Jessica:
Czemu ja ? Czemu ja tutaj jestem… David właśnie nam powiedział, że
przygotuje nam sprzęt i będziemy mieli treningi. Coś typu Ala walka… Już mi się
przypominają jakieś książki fantastyczne. Te wszystkie walki.. Nienawidzę tego.
Mam ważniejsze sprawy na głowie. Może i byłam z zasady pesymistką nie wiem, ale
uważałam, że to nie skończy się dobrze. Właśnie siedziałam w małej sypialni, która
teraz była moja. Była przytulnie urządzona, ale nie czułam się tu jak u siebie.
Nic mi tu nie pasowało ! Nie chciałam zostać tu, ani chwili dłużej, ale nie
mamy wyjścia.
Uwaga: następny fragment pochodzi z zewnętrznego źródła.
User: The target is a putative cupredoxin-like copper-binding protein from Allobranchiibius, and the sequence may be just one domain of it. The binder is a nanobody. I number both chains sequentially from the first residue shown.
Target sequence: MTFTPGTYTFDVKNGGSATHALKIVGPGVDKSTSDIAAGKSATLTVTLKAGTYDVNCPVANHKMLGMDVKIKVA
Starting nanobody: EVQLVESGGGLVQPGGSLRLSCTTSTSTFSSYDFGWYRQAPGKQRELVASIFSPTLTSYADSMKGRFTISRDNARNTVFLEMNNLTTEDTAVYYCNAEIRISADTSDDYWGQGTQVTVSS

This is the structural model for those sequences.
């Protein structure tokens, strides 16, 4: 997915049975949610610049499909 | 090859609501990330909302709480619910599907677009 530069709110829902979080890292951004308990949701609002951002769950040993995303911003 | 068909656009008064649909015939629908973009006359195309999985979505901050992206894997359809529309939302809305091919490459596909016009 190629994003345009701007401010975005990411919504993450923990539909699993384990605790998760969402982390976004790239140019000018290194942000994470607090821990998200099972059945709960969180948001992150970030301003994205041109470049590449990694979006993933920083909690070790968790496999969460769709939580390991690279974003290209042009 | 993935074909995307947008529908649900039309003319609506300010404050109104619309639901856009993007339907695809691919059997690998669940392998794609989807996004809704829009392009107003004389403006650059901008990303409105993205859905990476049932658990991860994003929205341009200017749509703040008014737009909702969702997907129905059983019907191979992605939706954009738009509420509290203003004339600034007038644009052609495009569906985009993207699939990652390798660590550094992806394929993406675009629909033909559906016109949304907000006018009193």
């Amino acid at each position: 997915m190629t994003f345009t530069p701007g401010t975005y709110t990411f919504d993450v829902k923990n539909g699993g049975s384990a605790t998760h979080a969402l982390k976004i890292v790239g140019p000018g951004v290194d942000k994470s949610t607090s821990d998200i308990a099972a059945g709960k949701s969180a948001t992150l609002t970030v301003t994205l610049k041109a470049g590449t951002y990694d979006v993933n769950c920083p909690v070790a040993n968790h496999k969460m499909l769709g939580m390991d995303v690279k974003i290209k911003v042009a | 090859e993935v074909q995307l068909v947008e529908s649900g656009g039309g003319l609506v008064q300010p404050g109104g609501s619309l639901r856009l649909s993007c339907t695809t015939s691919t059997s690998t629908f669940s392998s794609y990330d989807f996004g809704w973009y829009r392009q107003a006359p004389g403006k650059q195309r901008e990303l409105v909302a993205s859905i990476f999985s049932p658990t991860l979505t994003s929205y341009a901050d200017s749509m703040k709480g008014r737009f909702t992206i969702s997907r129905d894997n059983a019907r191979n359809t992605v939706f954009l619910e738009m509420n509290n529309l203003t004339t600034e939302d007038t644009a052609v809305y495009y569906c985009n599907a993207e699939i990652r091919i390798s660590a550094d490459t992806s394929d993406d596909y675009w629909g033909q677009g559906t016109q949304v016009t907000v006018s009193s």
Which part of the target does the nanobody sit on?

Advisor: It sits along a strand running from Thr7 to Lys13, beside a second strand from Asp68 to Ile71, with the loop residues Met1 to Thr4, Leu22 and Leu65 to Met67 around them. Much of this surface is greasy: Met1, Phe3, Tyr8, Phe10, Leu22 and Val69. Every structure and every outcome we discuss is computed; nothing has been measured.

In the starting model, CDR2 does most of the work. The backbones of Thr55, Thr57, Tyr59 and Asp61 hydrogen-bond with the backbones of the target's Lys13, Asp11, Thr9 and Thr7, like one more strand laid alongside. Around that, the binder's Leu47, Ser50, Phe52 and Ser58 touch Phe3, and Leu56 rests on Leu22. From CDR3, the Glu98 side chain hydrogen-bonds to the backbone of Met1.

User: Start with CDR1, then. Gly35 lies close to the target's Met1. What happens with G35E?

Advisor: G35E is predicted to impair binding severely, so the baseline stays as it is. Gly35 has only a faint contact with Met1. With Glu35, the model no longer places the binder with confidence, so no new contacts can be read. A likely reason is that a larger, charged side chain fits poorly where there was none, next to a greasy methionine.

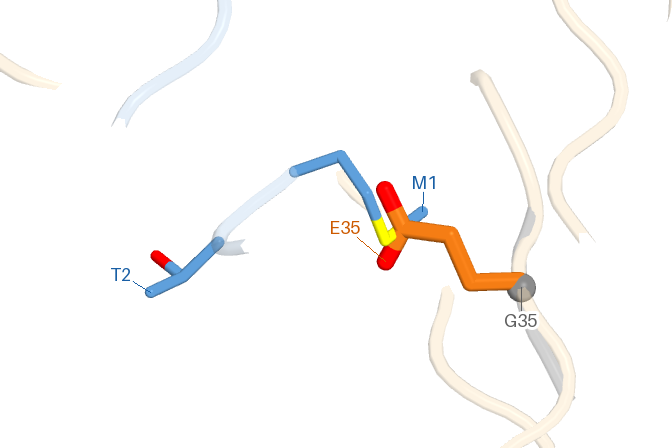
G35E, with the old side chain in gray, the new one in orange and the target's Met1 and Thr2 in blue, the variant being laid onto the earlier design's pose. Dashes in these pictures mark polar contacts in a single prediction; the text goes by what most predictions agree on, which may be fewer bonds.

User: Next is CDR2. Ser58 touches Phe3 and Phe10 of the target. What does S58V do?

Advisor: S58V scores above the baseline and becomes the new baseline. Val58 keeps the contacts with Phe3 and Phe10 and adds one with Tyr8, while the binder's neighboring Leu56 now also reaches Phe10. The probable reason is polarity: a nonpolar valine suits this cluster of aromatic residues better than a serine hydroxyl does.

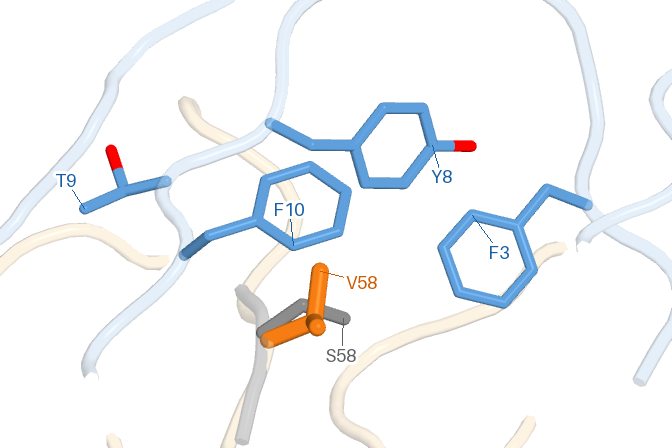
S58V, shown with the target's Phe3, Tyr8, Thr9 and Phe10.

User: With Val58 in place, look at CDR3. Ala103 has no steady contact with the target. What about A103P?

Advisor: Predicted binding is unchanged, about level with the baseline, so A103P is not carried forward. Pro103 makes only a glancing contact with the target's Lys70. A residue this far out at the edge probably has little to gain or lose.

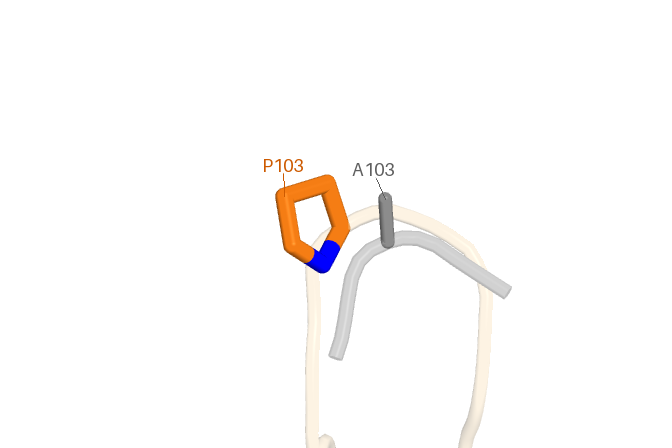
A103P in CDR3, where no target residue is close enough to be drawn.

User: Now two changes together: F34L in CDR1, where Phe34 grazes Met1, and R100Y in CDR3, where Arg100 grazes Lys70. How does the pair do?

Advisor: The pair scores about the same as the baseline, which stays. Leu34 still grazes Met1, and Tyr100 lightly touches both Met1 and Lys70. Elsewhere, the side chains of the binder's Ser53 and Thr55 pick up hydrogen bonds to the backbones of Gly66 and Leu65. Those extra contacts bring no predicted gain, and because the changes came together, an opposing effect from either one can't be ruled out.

Usłyszałam pukanie do ładnych z jasnego drewna drzwi.
- Wszystko w porządku ? - Spytała się Daisy otwierając drzwi. - Wiesz
powinnaś je zamykać, a jak ktoś się zabije w nocy. - Powiedziała sarkastycznie
z uśmiechem. Tak często się śmiała, że było to aż dziwne.
- Naprawdę Cię to bawi ? - Spytałam podnosząc brwi. Dziewczyna nagle
lekko spoważniała, ale nadal mówiła z lekkim uśmiechem na ustach.
- Nie. Po prostu Ty widzisz szklankę do połowy pustą, a ja do połowy pełną.
Jestem pozytywnie nastawiona do życia. W końcu żyjemy.
- Serio ? Jesteś pozytywnie nastawiona do życia, czy po prostu to sobie
wmawiasz ? - Spytałam ostro, nie umiejąc już patrzeć na jej ciągłą grę.
Ach - Westchnęła. - Widzę, że nie masz humoru. Chciałam Cię tylko
poinformować, że za pół godziny zbieramy się na dworze. Znajdź punkt C, David
nas oprowadzał, mam nadzieję, że słuchałaś.
- No proszę ! Od razu zmieniasz temat. - Wygarnęłam jej. Daisy odwrócona
już, obróciła głowę w moją stronę i z chłodną miną powiedziała.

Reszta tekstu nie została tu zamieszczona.